What to produce: Check every line below, and copy those that include "first".

[Extracted records]
···

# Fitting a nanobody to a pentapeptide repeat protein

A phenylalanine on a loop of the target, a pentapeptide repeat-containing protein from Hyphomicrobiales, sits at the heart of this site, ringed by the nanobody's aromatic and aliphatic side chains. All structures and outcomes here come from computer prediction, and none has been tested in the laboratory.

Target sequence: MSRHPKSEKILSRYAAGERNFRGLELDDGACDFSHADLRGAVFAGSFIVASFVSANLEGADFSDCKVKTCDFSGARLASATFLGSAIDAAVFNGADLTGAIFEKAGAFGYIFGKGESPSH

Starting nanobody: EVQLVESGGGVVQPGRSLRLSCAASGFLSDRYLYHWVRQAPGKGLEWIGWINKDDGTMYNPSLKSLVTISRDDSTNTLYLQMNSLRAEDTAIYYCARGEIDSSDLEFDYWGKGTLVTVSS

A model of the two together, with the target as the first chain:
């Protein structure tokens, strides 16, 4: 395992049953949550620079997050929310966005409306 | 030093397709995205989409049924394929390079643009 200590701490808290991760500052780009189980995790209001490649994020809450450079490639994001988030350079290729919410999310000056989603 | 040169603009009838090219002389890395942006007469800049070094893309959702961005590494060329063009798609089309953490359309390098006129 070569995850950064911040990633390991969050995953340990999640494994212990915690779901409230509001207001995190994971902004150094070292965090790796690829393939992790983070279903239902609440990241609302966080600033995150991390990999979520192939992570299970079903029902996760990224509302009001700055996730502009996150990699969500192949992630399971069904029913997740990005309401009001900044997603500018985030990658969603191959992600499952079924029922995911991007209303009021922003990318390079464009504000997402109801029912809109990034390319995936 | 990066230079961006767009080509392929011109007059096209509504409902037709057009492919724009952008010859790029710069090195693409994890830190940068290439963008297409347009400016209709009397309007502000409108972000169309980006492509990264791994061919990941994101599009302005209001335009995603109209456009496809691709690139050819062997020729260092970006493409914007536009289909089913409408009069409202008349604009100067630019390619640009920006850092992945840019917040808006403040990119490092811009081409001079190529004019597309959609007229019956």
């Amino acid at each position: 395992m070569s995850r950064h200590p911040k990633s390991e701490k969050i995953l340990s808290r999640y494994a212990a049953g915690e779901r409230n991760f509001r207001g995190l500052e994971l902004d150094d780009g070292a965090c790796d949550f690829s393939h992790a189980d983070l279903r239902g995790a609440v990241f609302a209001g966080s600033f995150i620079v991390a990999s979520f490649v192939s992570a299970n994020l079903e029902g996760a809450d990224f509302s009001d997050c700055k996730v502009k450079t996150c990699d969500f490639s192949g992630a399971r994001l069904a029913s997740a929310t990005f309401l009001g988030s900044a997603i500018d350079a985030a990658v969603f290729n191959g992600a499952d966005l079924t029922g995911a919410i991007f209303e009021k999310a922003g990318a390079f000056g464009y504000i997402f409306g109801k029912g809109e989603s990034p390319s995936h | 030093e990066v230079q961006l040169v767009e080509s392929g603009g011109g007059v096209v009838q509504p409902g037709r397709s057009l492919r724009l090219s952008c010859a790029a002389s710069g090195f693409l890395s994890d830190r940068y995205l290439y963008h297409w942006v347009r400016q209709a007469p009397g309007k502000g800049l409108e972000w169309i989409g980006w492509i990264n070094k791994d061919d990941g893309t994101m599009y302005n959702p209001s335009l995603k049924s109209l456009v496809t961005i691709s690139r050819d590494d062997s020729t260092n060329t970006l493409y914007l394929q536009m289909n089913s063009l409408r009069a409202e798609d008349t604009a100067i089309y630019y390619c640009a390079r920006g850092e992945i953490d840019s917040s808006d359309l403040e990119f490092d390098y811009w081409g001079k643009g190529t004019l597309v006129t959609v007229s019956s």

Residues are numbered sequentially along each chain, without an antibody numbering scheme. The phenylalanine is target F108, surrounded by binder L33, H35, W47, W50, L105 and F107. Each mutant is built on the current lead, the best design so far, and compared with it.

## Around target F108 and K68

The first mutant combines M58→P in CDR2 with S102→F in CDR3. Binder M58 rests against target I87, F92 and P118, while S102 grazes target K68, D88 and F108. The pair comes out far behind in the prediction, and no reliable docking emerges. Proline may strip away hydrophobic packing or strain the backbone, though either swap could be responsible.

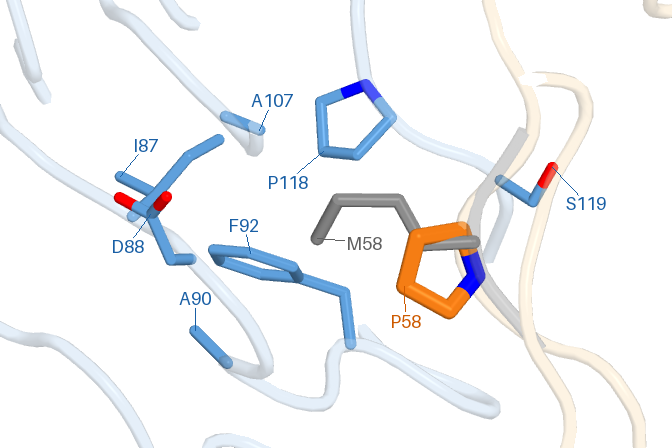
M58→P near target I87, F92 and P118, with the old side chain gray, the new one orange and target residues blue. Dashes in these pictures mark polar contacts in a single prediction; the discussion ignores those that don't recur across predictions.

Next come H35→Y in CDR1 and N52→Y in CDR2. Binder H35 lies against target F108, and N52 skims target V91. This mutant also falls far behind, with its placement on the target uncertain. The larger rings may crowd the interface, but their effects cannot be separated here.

···

Result of this task:
A model of the two together, with the target as the first chain:
The first mutant combines M58→P in CDR2 with S102→F in CDR3. Binder M58 rests against target I87, F92 and P118, while S102 grazes target K68, D88 and F108. The pair comes out far behind in the prediction, and no reliable docking emerges. Proline may strip away hydrophobic packing or strain the backbone, though either swap could be responsible.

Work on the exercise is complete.